Task input section start

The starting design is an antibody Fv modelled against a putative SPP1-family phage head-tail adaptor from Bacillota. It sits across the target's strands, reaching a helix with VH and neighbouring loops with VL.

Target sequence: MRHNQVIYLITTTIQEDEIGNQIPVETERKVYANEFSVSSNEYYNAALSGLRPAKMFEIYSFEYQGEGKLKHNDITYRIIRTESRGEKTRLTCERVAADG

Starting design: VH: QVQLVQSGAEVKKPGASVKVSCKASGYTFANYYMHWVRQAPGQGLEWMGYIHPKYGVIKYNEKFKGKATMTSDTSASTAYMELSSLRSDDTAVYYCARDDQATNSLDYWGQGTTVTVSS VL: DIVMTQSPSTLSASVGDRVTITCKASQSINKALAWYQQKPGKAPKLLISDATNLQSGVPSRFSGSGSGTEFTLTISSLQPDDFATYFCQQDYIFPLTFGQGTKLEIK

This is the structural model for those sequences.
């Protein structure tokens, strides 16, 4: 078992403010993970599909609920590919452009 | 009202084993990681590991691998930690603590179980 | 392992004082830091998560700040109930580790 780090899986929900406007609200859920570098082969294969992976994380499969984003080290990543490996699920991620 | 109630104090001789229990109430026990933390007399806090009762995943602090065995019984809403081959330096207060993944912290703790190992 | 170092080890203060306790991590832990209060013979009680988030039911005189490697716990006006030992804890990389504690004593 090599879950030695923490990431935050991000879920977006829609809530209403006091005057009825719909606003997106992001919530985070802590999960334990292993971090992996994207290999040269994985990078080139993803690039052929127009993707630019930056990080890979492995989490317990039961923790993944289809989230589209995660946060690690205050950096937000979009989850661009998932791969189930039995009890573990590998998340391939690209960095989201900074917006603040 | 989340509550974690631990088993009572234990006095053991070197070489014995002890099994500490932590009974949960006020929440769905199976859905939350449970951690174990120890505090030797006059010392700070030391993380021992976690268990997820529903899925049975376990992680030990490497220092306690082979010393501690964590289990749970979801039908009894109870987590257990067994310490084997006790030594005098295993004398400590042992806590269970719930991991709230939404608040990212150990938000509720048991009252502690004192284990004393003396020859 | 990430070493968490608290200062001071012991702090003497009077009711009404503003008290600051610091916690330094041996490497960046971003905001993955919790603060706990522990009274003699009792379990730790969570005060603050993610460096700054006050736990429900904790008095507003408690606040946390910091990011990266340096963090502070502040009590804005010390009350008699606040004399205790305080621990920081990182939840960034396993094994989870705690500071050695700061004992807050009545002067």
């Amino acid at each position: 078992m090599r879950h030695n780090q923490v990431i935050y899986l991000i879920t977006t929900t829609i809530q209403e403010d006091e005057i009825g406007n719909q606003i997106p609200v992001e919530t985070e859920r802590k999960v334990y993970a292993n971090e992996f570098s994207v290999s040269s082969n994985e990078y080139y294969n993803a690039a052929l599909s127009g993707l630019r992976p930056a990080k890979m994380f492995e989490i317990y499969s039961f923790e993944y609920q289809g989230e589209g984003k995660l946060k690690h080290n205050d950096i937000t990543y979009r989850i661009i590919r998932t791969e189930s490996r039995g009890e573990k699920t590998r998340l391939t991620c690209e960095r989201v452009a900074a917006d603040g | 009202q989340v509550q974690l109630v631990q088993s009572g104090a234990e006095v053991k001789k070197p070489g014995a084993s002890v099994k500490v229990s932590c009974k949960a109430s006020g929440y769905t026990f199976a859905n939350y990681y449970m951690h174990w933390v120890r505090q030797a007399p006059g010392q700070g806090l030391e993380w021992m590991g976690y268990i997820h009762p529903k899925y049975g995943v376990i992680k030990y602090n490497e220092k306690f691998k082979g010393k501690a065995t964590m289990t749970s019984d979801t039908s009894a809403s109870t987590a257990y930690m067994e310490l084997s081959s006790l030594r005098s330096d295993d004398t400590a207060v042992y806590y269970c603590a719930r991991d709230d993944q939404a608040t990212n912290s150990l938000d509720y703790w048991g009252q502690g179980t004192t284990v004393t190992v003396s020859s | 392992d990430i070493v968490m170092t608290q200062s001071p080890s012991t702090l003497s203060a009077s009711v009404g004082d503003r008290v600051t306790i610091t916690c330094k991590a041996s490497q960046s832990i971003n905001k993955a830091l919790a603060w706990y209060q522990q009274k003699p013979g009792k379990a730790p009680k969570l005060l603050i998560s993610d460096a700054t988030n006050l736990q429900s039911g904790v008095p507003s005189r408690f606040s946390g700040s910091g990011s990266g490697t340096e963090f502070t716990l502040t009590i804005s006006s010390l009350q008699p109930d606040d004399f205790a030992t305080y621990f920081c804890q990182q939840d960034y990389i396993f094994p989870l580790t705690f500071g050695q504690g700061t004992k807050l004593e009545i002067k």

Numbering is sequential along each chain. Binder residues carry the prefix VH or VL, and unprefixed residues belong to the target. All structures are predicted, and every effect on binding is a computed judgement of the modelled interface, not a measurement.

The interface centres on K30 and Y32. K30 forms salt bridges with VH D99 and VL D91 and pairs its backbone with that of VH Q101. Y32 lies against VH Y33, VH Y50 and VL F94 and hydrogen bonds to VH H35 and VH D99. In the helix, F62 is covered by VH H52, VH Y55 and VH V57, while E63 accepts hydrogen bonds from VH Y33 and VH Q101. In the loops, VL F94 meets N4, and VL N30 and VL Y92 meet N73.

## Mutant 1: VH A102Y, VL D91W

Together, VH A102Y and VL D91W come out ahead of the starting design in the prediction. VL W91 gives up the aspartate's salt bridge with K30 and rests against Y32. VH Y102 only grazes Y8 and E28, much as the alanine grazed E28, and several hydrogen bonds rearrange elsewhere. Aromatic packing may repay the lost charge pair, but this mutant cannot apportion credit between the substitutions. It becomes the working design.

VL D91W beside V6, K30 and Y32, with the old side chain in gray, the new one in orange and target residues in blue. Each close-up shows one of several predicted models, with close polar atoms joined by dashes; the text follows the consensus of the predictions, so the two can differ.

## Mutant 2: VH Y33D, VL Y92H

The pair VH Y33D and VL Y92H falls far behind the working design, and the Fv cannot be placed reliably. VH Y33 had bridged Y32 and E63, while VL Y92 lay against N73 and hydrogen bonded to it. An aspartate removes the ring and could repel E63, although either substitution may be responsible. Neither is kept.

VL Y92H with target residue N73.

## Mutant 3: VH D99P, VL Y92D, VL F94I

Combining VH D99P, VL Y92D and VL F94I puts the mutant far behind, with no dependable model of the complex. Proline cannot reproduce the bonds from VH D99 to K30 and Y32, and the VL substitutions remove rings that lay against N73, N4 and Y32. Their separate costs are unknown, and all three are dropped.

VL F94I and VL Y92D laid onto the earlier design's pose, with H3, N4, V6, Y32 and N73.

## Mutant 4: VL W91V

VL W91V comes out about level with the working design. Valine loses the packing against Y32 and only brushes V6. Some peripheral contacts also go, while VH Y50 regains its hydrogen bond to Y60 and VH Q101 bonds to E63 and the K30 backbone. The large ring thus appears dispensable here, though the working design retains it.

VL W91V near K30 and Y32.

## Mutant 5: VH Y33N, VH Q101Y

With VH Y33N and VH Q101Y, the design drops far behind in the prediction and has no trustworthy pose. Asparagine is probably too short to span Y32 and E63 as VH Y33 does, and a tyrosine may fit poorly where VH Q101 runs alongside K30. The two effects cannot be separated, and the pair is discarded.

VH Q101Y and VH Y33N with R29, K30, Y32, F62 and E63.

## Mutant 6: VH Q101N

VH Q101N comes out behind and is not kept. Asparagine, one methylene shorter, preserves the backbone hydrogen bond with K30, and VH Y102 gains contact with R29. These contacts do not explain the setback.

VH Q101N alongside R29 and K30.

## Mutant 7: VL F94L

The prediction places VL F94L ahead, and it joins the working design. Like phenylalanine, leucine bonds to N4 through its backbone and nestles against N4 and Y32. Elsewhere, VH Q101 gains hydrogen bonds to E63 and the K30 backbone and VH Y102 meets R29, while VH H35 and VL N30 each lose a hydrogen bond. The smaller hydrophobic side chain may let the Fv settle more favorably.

Task input section end

What to work on >> Set down only the lines from the line with "VL W91V near K30 and Y32." through the last line of the data above, keeping both the first and the last.

Answer to the problem >>
VL W91V near K30 and Y32.

## Mutant 5: VH Y33N, VH Q101Y

With VH Y33N and VH Q101Y, the design drops far behind in the prediction and has no trustworthy pose. Asparagine is probably too short to span Y32 and E63 as VH Y33 does, and a tyrosine may fit poorly where VH Q101 runs alongside K30. The two effects cannot be separated, and the pair is discarded.

VH Q101Y and VH Y33N with R29, K30, Y32, F62 and E63.

## Mutant 6: VH Q101N

VH Q101N comes out behind and is not kept. Asparagine, one methylene shorter, preserves the backbone hydrogen bond with K30, and VH Y102 gains contact with R29. These contacts do not explain the setback.

VH Q101N alongside R29 and K30.

## Mutant 7: VL F94L

The prediction places VL F94L ahead, and it joins the working design. Like phenylalanine, leucine bonds to N4 through its backbone and nestles against N4 and Y32. Elsewhere, VH Q101 gains hydrogen bonds to E63 and the K30 backbone and VH Y102 meets R29, while VH H35 and VL N30 each lose a hydrogen bond. The smaller hydrophobic side chain may let the Fv settle more favorably.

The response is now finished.